À l’heure même où les medias, pour cacher Mai 58, ne cessent de nous ressortir du Mai 68 à en vomir, Mai 68, « révolution » de petits bourgeois boutonneux qui sont devenus, sans aucune honte, de grands bourgeois « de gauche » aux poches cousues d’or, investissant tous les postes de premier plan du monde de la finance, de la politique, ou du show-bizz (encore heureux qu’ils ne jouent pas au football !),

À l’heure où la collusion entre " patrons " et " clandestins " se dévoile au grand jour, là encore sans aucune honte, au mépris des lois françaises, à l’heure où exploiteurs et "exploités" (qui gagnent chez nous, en ne faisant rien, cent fois plus que ce qu’ils ne gagneraient chez eux en trimant comme des bêtes) signent un pacte sur le dos de ces crétins (ou de ces "sous-chiens ") de Gaulois,

À l’heure où ces anciens "colonisés " viennent cracher sur la France tout en réclamant à hauts cris d’y rester et même d’y être bien accueillis,

A l’heure où le Président de tous les Français ne cesse de se répandre en repentances dès que l’occasion de battre sa coulpe lui est offerte, lui qui prétendait en vouloir finir avec cette déplorable manie "chiraquienne".

A cette heure, qui n’est peut-être pas si tardive qu’on ne croit car rien n’est irréversible, malgré ce que peuvent penser les "porteurs de valises ", " progressistes " français, collabos de ceux qui ne laissaient aux Pieds-noirs qu’une alternative : " La valise ou le cercueil ",

il est bon de rappeler dans quelles conditions les Français d’Algérie ont été chassés par les parents de ces mêmes gens, qui n’avaient aucune légitimité à réclamer l’indépendance d’un pays qui ne leur appartenait pas.
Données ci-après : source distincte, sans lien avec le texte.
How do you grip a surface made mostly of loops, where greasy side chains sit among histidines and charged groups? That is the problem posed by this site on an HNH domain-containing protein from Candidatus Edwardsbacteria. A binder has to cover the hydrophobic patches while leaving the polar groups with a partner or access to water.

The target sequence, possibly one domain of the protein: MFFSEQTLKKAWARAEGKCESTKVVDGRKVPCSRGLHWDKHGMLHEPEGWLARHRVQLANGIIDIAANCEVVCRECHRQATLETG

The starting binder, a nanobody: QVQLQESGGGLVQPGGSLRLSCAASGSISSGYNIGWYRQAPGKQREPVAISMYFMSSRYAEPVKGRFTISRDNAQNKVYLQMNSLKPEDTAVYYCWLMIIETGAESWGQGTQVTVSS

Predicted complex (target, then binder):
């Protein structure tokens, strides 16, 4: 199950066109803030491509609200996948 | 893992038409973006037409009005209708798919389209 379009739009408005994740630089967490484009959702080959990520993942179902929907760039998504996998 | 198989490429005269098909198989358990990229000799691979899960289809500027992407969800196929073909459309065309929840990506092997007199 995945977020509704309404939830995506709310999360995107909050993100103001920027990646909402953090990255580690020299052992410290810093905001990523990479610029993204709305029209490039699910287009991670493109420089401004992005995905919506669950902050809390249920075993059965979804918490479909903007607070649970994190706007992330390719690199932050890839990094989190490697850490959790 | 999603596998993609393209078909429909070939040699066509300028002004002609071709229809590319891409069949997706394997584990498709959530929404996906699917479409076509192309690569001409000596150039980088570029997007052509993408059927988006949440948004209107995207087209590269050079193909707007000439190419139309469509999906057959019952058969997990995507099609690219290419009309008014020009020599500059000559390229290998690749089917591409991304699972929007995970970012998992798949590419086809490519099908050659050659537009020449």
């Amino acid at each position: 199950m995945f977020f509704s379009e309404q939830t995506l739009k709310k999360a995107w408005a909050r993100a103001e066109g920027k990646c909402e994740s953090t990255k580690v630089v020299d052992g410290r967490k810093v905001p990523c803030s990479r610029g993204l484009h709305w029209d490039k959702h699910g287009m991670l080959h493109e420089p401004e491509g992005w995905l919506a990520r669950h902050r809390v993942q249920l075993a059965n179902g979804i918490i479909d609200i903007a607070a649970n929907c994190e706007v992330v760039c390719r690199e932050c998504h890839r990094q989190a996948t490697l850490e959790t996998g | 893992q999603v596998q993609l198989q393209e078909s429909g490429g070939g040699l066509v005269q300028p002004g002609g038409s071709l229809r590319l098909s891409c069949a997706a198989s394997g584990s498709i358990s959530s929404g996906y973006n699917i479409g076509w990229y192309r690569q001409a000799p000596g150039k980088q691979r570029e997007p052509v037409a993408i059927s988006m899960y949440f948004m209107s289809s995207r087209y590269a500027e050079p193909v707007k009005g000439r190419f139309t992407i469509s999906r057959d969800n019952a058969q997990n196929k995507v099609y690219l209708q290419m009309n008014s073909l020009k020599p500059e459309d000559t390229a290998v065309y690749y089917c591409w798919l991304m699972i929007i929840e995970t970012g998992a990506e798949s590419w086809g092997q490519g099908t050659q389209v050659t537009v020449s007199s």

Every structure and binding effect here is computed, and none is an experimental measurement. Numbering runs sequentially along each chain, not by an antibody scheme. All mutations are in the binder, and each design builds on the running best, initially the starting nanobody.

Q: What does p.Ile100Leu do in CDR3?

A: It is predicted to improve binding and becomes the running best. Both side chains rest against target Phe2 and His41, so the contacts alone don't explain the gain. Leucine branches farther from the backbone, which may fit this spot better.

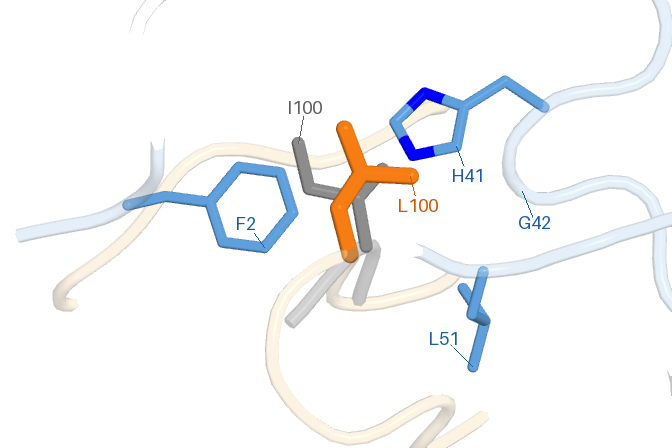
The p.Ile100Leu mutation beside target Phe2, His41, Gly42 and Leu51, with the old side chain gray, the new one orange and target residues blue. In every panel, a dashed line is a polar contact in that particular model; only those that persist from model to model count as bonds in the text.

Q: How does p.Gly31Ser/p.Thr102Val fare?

L’Algérie (qui, d’ailleurs, n’avait pas de nom) appartenait aux palmiers nains, aux chacals et aux Kabyles, eux-mêmes descendants des Européens du Nord qui s’y sont fixés avant même la première colonisation, romaine.

Ceux, peu nombreux, qui ont osé réclamer cette indépendance n’étaient pour la plupart que les rejetons de ces bandes armées arabes qui dévastaient le pays au 19e siècle, qui n’ont jamais voulu ni su mettre en valeur l’Algérie, se contentant d’en ruiner les pauvres ressources de l’époque et d’utiliser ses côtes pour écumer en pillards la Méditerranée et y faire butin d’esclaves chrétiens.

Ceux qui l’ont obtenue, cette indépendance, ne faisant rien pour la mériter, ni sur les champs de bataille ni sur les champs de culture, ont signé " les accords d’Évian " avec le gouvernement français félon de l’époque qui suivait les directives de De Gaulle, et se sont empressés de bafouer lesdits accords dès le lendemain de leur signature avec le silence approbateur de ce même De Gaulle, massacrant et torturant tout Français, Européen de souche ou musulman fidèle à la France , femme, enfant ou vieillard, qui passait à portée de leurs couteaux.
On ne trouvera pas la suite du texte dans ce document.